◆ SOURCE RECORDS
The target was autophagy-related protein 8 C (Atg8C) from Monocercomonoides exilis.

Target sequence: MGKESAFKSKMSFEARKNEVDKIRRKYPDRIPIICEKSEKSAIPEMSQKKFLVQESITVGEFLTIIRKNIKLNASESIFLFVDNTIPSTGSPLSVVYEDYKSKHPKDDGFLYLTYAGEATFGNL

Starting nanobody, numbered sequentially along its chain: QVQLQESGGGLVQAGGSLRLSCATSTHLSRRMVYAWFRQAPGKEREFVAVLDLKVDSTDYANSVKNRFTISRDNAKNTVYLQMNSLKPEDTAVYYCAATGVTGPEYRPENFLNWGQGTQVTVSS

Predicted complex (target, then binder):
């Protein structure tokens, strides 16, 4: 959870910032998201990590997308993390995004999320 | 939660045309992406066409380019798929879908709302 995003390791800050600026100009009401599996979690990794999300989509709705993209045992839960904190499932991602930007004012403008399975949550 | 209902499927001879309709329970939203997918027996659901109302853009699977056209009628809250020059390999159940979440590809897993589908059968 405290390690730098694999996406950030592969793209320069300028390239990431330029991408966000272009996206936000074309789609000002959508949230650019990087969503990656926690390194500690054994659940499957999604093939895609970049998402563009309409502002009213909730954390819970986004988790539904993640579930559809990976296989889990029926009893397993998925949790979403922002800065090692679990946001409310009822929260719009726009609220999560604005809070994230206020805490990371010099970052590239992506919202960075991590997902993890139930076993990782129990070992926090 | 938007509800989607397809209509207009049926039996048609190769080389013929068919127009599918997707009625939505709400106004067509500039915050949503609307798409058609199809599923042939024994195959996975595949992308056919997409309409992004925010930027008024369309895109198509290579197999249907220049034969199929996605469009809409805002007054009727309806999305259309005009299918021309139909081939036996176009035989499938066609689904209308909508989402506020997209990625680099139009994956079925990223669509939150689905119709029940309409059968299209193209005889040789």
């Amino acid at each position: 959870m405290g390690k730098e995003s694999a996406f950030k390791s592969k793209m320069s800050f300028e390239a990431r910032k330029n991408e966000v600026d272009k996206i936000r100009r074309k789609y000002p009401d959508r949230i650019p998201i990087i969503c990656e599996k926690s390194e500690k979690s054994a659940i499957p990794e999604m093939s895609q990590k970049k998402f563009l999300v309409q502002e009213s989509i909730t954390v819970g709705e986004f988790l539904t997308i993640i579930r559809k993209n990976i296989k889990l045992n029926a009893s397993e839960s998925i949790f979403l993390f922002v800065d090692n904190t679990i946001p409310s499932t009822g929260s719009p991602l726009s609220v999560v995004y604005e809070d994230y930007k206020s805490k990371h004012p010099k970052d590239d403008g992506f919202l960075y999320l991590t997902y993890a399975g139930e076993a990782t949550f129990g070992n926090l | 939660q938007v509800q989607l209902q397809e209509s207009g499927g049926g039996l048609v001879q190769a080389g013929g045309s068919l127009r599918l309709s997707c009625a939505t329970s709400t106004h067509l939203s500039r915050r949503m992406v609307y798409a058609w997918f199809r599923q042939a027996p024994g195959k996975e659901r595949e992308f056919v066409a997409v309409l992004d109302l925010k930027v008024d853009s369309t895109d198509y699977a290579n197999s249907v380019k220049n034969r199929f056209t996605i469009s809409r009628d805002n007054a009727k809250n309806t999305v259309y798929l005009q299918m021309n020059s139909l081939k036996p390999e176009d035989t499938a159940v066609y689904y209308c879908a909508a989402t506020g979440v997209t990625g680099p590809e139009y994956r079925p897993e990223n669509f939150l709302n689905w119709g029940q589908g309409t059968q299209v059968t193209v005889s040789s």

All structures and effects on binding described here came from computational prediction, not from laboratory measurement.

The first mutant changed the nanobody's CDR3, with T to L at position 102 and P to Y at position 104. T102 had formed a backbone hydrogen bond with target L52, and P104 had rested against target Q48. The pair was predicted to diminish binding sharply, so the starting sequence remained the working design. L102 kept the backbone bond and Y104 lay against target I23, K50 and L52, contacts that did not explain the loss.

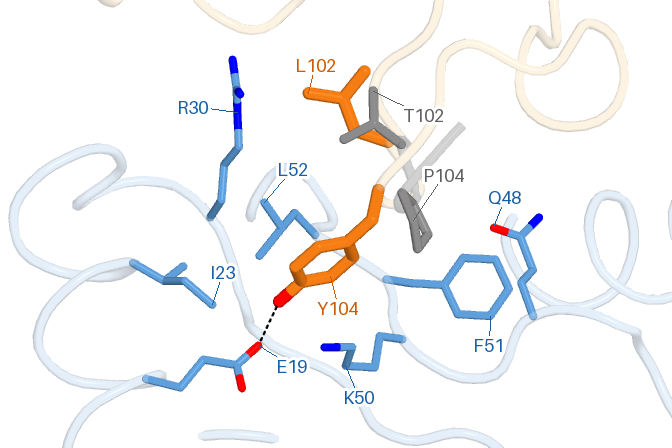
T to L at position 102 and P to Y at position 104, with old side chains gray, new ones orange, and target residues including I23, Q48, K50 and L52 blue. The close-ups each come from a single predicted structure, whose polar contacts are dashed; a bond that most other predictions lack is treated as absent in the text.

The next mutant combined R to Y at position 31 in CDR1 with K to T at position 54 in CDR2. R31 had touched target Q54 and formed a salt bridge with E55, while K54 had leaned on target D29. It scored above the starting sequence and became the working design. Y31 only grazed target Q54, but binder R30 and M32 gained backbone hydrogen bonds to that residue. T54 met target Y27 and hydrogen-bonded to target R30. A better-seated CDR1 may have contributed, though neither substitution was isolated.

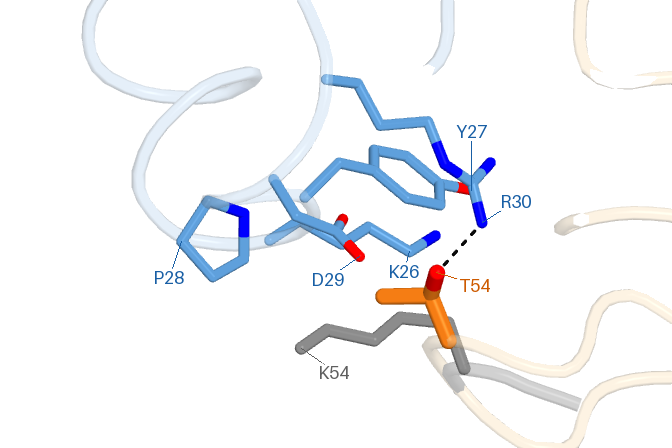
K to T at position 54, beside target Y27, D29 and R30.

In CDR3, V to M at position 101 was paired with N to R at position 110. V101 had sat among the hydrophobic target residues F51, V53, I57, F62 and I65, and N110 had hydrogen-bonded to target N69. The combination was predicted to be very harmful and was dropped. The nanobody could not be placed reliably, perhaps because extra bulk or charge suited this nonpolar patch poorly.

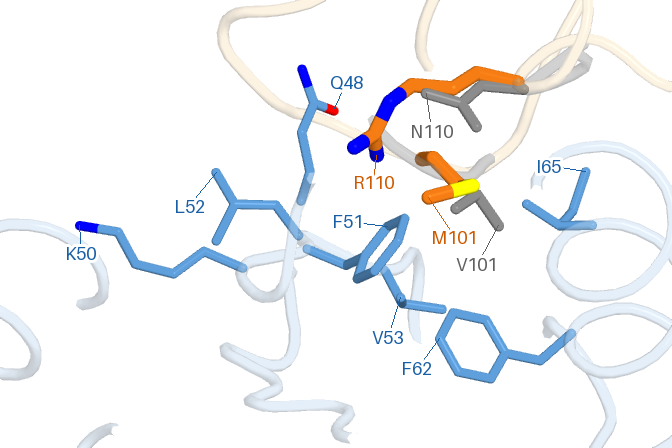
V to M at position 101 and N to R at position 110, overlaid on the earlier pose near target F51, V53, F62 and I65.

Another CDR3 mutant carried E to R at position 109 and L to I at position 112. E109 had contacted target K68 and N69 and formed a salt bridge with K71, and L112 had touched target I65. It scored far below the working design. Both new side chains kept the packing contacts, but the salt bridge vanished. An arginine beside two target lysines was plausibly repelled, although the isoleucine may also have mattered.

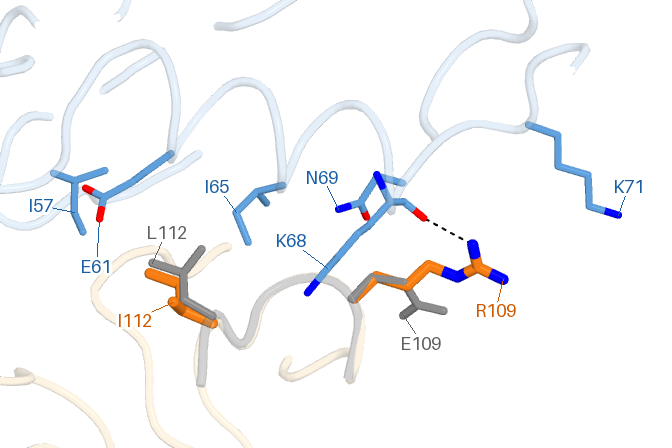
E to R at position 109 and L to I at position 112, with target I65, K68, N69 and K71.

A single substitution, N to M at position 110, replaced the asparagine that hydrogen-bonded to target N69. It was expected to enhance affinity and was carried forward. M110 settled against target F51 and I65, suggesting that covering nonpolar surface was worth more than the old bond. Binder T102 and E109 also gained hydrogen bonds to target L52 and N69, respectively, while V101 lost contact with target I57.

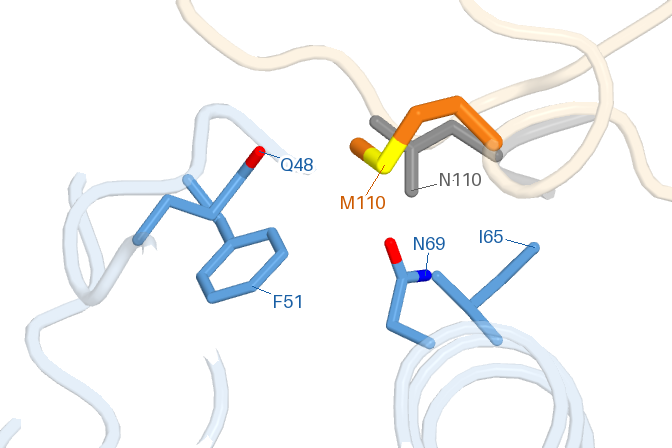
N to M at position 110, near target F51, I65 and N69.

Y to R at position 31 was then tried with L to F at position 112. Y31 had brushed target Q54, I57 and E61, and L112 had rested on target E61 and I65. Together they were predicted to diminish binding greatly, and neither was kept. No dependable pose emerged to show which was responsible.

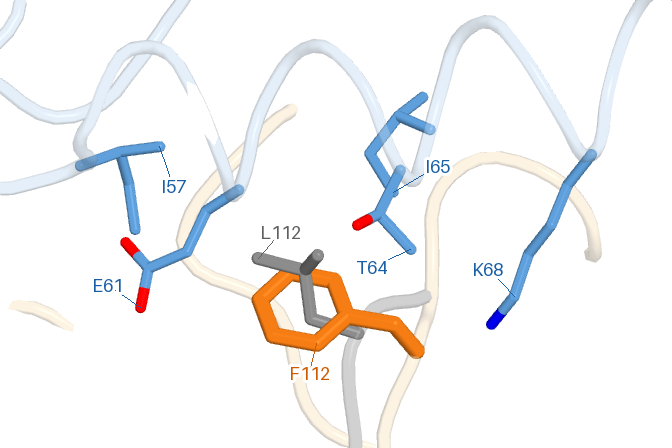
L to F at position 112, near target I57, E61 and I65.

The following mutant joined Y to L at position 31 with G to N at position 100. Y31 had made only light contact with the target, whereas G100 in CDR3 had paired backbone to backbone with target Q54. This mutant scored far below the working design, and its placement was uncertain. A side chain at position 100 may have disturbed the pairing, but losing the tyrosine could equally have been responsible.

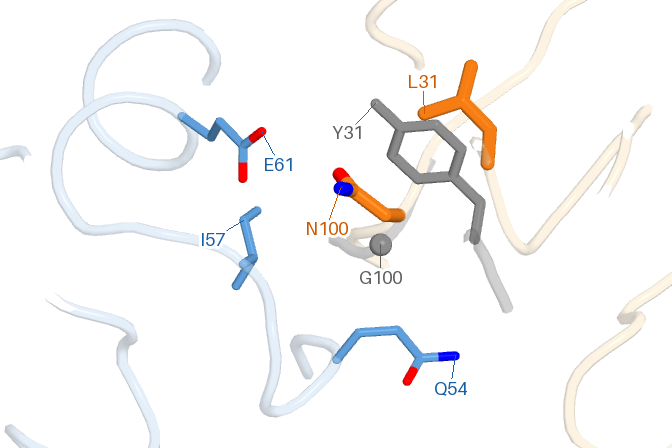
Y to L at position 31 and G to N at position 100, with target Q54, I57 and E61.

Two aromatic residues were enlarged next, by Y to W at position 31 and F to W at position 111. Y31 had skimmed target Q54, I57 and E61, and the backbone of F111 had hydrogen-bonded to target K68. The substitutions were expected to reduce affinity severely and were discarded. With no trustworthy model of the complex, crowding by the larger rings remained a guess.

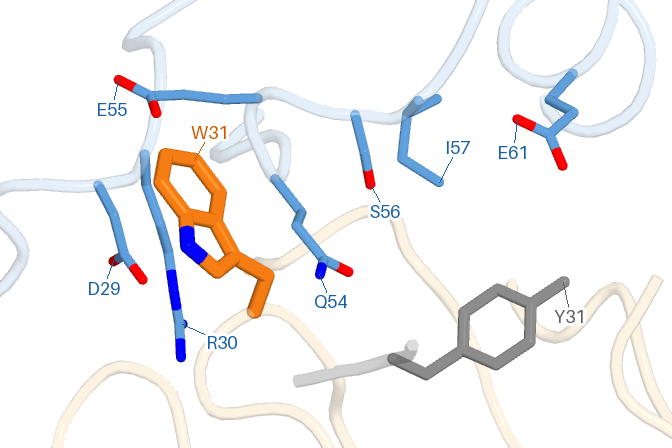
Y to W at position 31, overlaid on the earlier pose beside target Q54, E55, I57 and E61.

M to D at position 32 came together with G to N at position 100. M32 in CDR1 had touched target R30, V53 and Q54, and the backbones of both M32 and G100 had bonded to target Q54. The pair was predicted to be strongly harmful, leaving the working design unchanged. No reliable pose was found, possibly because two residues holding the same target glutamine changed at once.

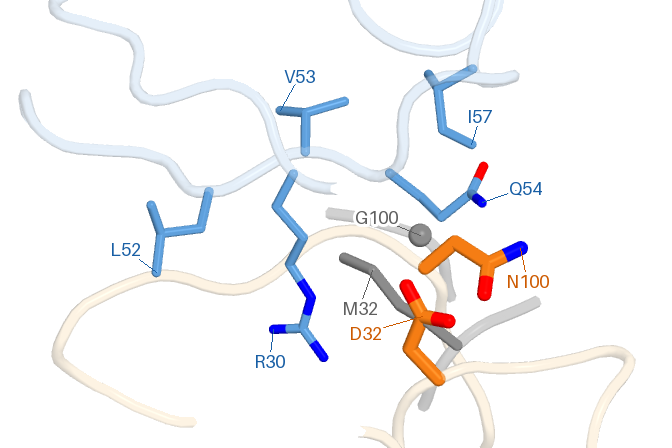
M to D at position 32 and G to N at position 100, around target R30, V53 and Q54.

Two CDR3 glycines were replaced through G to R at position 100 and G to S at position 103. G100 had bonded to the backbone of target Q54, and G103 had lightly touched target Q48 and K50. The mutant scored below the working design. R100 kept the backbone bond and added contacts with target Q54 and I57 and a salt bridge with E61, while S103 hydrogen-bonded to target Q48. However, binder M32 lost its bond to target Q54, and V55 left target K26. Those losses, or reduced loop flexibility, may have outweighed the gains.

◆ YOUR TASK
Output exactly those lines of the data above that run from the line with "The next mutant" up to and including the line with "K to T at position 54, beside". No pictures go in.

◆ WRITTEN RESPONSE
The next mutant combined R to Y at position 31 in CDR1 with K to T at position 54 in CDR2. R31 had touched target Q54 and formed a salt bridge with E55, while K54 had leaned on target D29. It scored above the starting sequence and became the working design. Y31 only grazed target Q54, but binder R30 and M32 gained backbone hydrogen bonds to that residue. T54 met target Y27 and hydrogen-bonded to target R30. A better-seated CDR1 may have contributed, though neither substitution was isolated.

K to T at position 54, beside target Y27, D29 and R30.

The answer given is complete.